--- DATA TO EXAMINE ---
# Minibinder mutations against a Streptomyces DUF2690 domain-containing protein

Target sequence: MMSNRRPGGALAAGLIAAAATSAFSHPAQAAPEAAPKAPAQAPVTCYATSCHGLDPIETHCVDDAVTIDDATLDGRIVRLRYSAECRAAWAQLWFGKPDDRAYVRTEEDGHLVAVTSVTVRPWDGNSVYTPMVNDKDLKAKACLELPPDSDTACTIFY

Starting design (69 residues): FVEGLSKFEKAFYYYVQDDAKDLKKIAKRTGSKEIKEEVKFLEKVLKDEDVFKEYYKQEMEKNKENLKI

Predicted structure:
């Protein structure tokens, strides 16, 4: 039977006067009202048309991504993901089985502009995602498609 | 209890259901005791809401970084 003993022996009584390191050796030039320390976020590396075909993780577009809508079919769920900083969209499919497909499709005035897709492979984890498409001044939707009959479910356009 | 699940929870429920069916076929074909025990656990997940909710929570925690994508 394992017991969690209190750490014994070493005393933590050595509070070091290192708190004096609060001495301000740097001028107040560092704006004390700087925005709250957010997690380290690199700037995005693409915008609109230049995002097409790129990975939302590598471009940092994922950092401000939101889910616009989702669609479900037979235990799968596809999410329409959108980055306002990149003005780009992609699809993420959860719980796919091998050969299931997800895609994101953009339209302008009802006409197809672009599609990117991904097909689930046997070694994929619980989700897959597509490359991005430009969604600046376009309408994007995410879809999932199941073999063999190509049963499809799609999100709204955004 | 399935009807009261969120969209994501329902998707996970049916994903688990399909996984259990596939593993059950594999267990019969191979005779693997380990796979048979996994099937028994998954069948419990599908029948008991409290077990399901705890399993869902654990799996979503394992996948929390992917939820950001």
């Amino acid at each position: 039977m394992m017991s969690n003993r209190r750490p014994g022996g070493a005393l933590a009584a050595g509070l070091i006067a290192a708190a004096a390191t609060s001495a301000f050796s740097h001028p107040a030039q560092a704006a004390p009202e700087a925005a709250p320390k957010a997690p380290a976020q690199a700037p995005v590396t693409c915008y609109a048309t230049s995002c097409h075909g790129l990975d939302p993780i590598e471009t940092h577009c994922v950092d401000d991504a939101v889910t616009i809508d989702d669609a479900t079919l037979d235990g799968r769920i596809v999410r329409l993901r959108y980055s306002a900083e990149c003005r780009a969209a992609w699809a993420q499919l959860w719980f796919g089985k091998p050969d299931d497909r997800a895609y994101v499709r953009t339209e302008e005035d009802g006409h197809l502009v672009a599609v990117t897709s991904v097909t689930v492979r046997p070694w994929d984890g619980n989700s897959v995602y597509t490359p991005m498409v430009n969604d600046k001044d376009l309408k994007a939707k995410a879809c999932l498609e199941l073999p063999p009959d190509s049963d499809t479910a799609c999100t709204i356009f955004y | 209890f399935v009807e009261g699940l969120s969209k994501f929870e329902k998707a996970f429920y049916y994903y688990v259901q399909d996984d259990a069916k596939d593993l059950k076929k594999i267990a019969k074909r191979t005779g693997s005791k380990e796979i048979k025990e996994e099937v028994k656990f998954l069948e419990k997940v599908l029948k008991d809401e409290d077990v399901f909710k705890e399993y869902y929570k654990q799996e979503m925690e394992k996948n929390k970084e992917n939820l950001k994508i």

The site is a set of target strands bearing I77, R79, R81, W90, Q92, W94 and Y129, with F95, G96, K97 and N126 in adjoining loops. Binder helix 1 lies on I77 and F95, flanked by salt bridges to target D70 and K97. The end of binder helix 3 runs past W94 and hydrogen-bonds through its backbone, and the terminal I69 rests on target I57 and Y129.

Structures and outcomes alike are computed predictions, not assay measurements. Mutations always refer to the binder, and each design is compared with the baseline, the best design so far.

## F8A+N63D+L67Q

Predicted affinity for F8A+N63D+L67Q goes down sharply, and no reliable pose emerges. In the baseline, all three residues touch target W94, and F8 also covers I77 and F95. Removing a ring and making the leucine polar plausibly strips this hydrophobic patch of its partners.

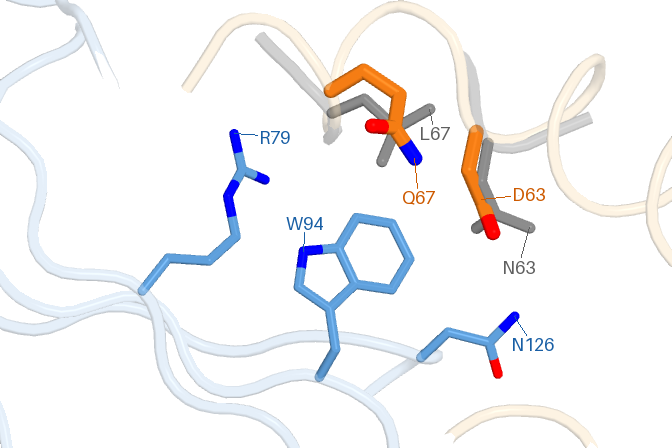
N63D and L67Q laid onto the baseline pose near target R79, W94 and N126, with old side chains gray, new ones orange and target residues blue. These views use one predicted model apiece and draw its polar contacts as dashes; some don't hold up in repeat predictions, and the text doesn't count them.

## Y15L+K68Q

--- TO DO ---
In your copy of the listing above, every line must match exactly and no picture may appear.

--- RESPONSE TO THIS TASK ---
# Minibinder mutations against a Streptomyces DUF2690 domain-containing protein

Target sequence: MMSNRRPGGALAAGLIAAAATSAFSHPAQAAPEAAPKAPAQAPVTCYATSCHGLDPIETHCVDDAVTIDDATLDGRIVRLRYSAECRAAWAQLWFGKPDDRAYVRTEEDGHLVAVTSVTVRPWDGNSVYTPMVNDKDLKAKACLELPPDSDTACTIFY

Starting design (69 residues): FVEGLSKFEKAFYYYVQDDAKDLKKIAKRTGSKEIKEEVKFLEKVLKDEDVFKEYYKQEMEKNKENLKI

Predicted structure:
């Protein structure tokens, strides 16, 4: 039977006067009202048309991504993901089985502009995602498609 | 209890259901005791809401970084 003993022996009584390191050796030039320390976020590396075909993780577009809508079919769920900083969209499919497909499709005035897709492979984890498409001044939707009959479910356009 | 699940929870429920069916076929074909025990656990997940909710929570925690994508 394992017991969690209190750490014994070493005393933590050595509070070091290192708190004096609060001495301000740097001028107040560092704006004390700087925005709250957010997690380290690199700037995005693409915008609109230049995002097409790129990975939302590598471009940092994922950092401000939101889910616009989702669609479900037979235990799968596809999410329409959108980055306002990149003005780009992609699809993420959860719980796919091998050969299931997800895609994101953009339209302008009802006409197809672009599609990117991904097909689930046997070694994929619980989700897959597509490359991005430009969604600046376009309408994007995410879809999932199941073999063999190509049963499809799609999100709204955004 | 399935009807009261969120969209994501329902998707996970049916994903688990399909996984259990596939593993059950594999267990019969191979005779693997380990796979048979996994099937028994998954069948419990599908029948008991409290077990399901705890399993869902654990799996979503394992996948929390992917939820950001």
């Amino acid at each position: 039977m394992m017991s969690n003993r209190r750490p014994g022996g070493a005393l933590a009584a050595g509070l070091i006067a290192a708190a004096a390191t609060s001495a301000f050796s740097h001028p107040a030039q560092a704006a004390p009202e700087a925005a709250p320390k957010a997690p380290a976020q690199a700037p995005v590396t693409c915008y609109a048309t230049s995002c097409h075909g790129l990975d939302p993780i590598e471009t940092h577009c994922v950092d401000d991504a939101v889910t616009i809508d989702d669609a479900t079919l037979d235990g799968r769920i596809v999410r329409l993901r959108y980055s306002a900083e990149c003005r780009a969209a992609w699809a993420q499919l959860w719980f796919g089985k091998p050969d299931d497909r997800a895609y994101v499709r953009t339209e302008e005035d009802g006409h197809l502009v672009a599609v990117t897709s991904v097909t689930v492979r046997p070694w994929d984890g619980n989700s897959v995602y597509t490359p991005m498409v430009n969604d600046k001044d376009l309408k994007a939707k995410a879809c999932l498609e199941l073999p063999p009959d190509s049963d499809t479910a799609c999100t709204i356009f955004y | 209890f399935v009807e009261g699940l969120s969209k994501f929870e329902k998707a996970f429920y049916y994903y688990v259901q399909d996984d259990a069916k596939d593993l059950k076929k594999i267990a019969k074909r191979t005779g693997s005791k380990e796979i048979k025990e996994e099937v028994k656990f998954l069948e419990k997940v599908l029948k008991d809401e409290d077990v399901f909710k705890e399993y869902y929570k654990q799996e979503m925690e394992k996948n929390k970084e992917n939820l950001k994508i």

The site is a set of target strands bearing I77, R79, R81, W90, Q92, W94 and Y129, with F95, G96, K97 and N126 in adjoining loops. Binder helix 1 lies on I77 and F95, flanked by salt bridges to target D70 and K97. The end of binder helix 3 runs past W94 and hydrogen-bonds through its backbone, and the terminal I69 rests on target I57 and Y129.

Structures and outcomes alike are computed predictions, not assay measurements. Mutations always refer to the binder, and each design is compared with the baseline, the best design so far.

## F8A+N63D+L67Q

Predicted affinity for F8A+N63D+L67Q goes down sharply, and no reliable pose emerges. In the baseline, all three residues touch target W94, and F8 also covers I77 and F95. Removing a ring and making the leucine polar plausibly strips this hydrophobic patch of its partners.

N63D and L67Q laid onto the baseline pose near target R79, W94 and N126, with old side chains gray, new ones orange and target residues blue. These views use one predicted model apiece and draw its polar contacts as dashes; some don't hold up in repeat predictions, and the text doesn't count them.

## Y15L+K68Q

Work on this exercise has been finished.